The answer is a number and only a number: how many lines of the data include the string "same"?
════════════════
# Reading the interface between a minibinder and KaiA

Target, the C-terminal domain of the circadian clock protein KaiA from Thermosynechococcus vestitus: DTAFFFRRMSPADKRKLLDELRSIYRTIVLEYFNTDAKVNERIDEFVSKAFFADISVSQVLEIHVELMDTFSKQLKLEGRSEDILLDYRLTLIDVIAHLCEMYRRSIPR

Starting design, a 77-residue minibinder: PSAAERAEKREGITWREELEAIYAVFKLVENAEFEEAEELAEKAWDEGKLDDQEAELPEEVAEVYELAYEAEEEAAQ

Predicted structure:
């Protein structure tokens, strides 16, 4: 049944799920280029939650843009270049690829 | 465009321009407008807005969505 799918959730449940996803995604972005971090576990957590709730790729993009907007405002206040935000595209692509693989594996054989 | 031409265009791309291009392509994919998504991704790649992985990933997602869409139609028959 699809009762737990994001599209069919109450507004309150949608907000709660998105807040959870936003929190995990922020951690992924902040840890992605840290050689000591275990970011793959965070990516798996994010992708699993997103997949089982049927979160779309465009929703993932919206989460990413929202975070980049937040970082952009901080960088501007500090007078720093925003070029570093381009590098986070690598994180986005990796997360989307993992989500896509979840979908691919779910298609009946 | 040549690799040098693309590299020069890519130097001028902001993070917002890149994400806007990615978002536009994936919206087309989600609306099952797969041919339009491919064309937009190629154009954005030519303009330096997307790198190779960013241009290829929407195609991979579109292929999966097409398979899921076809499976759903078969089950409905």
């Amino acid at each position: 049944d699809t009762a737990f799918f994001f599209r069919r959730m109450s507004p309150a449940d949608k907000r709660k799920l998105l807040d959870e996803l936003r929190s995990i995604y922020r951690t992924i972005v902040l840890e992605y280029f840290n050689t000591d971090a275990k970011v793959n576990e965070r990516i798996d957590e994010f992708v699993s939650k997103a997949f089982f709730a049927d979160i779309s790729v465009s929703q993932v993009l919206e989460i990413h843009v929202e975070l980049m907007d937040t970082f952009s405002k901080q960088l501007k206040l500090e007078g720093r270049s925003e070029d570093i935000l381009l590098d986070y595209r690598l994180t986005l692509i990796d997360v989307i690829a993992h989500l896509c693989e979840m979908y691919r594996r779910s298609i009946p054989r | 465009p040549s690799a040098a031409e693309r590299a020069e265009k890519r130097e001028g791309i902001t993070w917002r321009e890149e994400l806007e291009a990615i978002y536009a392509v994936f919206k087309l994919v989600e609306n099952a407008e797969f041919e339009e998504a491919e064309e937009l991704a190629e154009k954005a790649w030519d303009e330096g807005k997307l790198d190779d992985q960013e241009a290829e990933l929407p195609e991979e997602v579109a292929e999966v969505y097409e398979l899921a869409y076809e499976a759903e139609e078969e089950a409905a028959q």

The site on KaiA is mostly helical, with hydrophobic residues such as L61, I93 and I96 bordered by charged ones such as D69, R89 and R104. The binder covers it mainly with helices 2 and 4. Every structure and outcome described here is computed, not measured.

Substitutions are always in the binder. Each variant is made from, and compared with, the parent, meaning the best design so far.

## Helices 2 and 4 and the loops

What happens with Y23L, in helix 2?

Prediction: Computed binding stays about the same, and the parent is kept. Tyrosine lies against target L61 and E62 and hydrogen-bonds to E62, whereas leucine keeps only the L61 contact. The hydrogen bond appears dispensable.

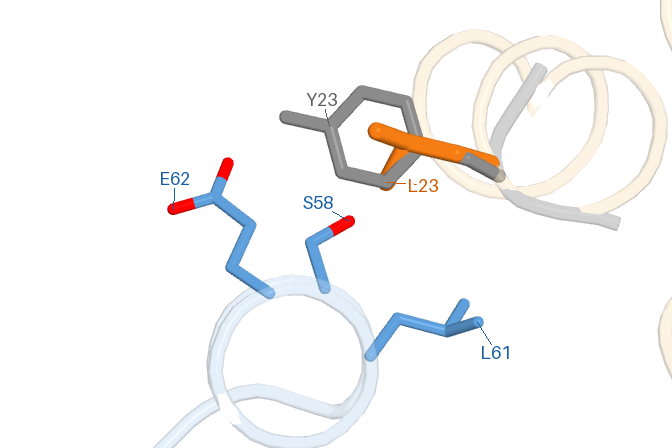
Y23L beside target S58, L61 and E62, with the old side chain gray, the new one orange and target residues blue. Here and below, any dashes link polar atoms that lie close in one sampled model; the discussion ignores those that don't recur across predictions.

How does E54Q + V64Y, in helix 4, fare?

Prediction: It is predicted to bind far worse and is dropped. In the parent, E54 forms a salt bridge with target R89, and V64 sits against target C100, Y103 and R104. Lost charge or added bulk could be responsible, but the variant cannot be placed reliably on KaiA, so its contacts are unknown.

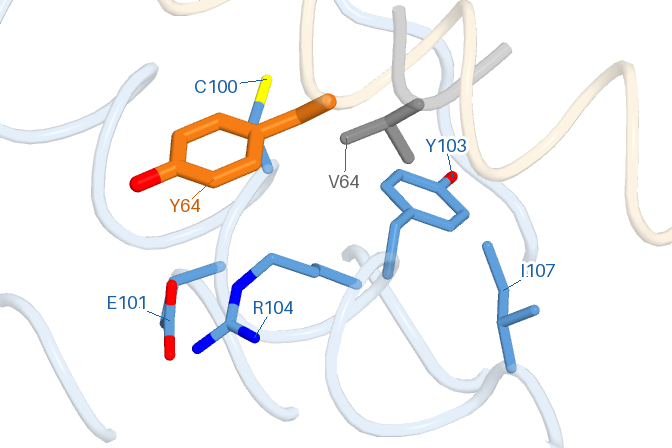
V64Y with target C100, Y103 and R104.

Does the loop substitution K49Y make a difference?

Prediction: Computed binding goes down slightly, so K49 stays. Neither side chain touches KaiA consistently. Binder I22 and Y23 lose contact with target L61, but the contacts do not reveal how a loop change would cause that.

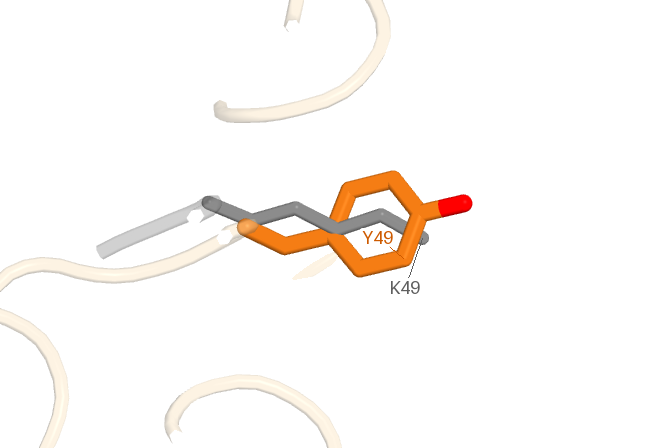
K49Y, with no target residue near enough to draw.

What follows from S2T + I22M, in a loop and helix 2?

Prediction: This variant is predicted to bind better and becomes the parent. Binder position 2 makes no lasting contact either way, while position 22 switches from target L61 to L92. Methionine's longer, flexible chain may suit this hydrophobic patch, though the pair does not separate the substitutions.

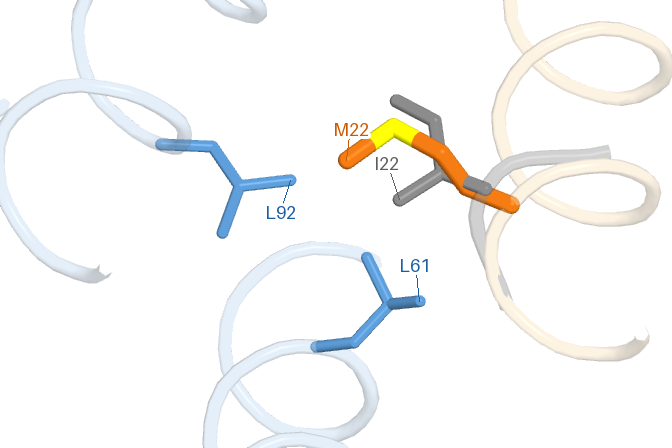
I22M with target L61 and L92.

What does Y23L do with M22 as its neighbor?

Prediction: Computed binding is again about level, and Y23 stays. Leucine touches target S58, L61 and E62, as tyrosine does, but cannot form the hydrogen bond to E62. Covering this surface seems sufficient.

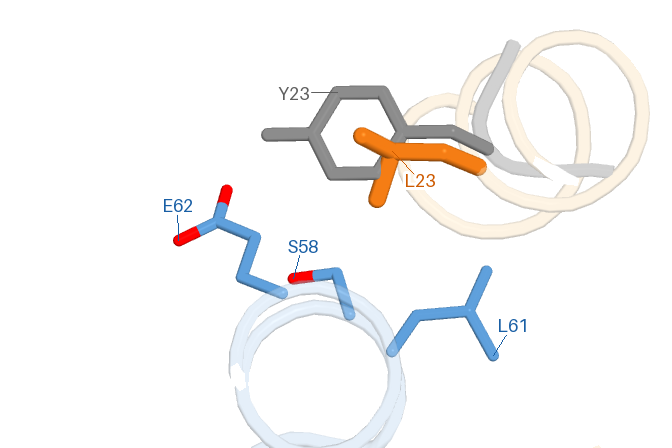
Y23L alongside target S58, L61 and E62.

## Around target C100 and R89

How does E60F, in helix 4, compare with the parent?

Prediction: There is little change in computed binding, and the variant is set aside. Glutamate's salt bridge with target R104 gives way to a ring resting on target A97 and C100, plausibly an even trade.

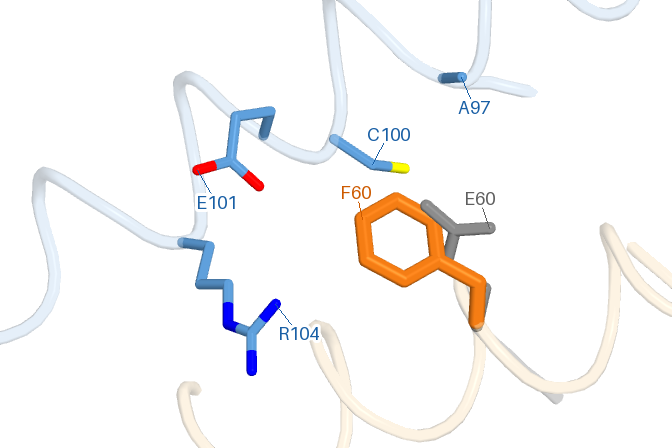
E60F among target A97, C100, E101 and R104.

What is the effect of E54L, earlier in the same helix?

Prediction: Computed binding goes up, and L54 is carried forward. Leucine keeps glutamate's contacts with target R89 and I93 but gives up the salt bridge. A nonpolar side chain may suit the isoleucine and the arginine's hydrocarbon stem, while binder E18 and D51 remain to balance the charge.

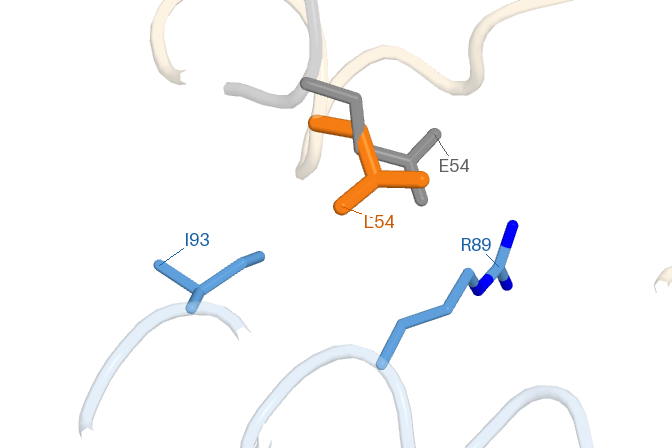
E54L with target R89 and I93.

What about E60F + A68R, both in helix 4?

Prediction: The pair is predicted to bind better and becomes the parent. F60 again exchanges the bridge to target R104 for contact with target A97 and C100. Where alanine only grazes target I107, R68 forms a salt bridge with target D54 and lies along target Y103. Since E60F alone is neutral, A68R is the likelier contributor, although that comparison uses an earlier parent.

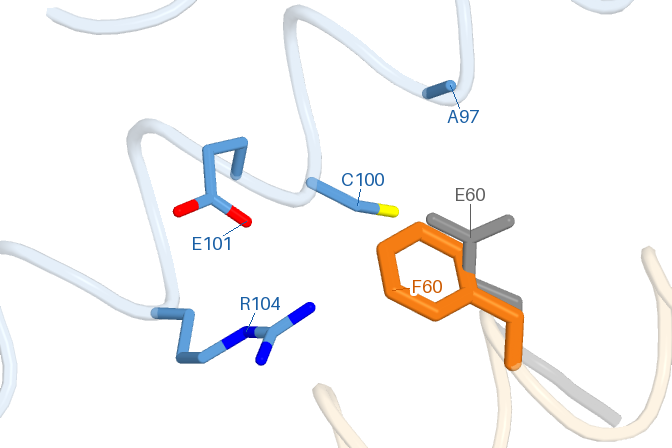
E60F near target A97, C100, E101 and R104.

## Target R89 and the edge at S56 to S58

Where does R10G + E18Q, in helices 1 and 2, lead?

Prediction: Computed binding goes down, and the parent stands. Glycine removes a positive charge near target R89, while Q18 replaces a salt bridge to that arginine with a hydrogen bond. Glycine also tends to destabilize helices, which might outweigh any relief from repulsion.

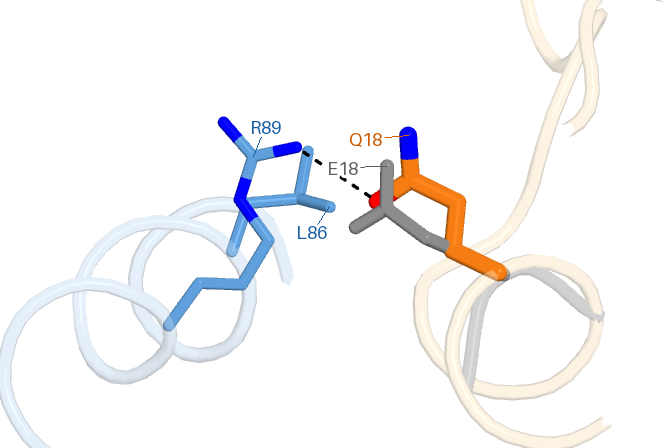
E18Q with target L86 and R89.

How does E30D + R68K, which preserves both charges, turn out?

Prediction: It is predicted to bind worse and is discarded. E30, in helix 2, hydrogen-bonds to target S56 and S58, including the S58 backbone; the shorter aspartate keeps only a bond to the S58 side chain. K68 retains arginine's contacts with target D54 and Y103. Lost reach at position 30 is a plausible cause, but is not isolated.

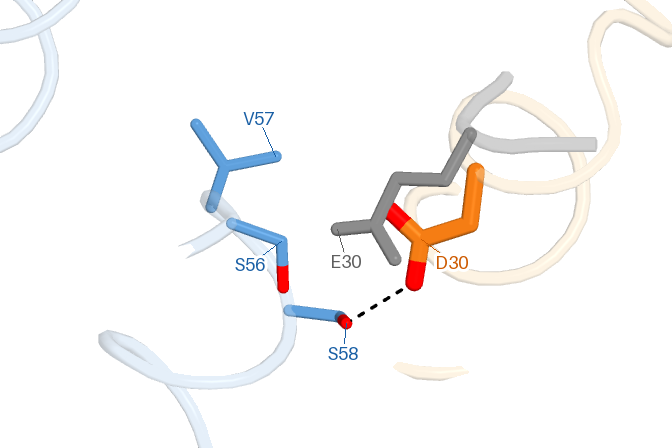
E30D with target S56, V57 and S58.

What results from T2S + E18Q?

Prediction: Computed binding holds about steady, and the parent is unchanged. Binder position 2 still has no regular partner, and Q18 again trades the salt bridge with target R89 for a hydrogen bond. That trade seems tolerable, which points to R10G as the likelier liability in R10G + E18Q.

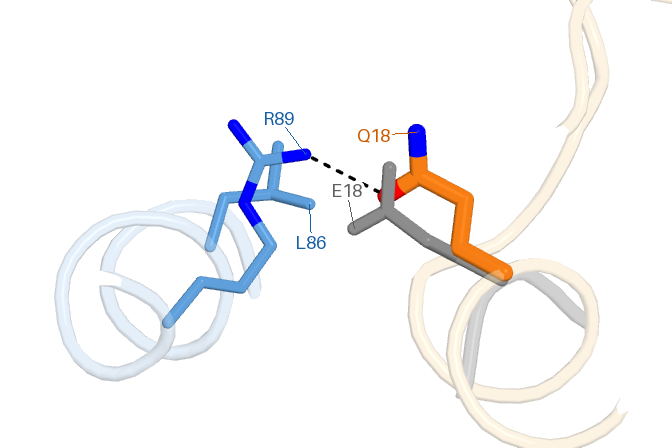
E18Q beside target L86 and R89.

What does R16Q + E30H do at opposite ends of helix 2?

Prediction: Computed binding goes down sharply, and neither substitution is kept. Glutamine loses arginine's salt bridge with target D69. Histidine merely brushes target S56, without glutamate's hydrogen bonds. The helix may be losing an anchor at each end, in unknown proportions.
════════════════
**ANSWER AREA**
2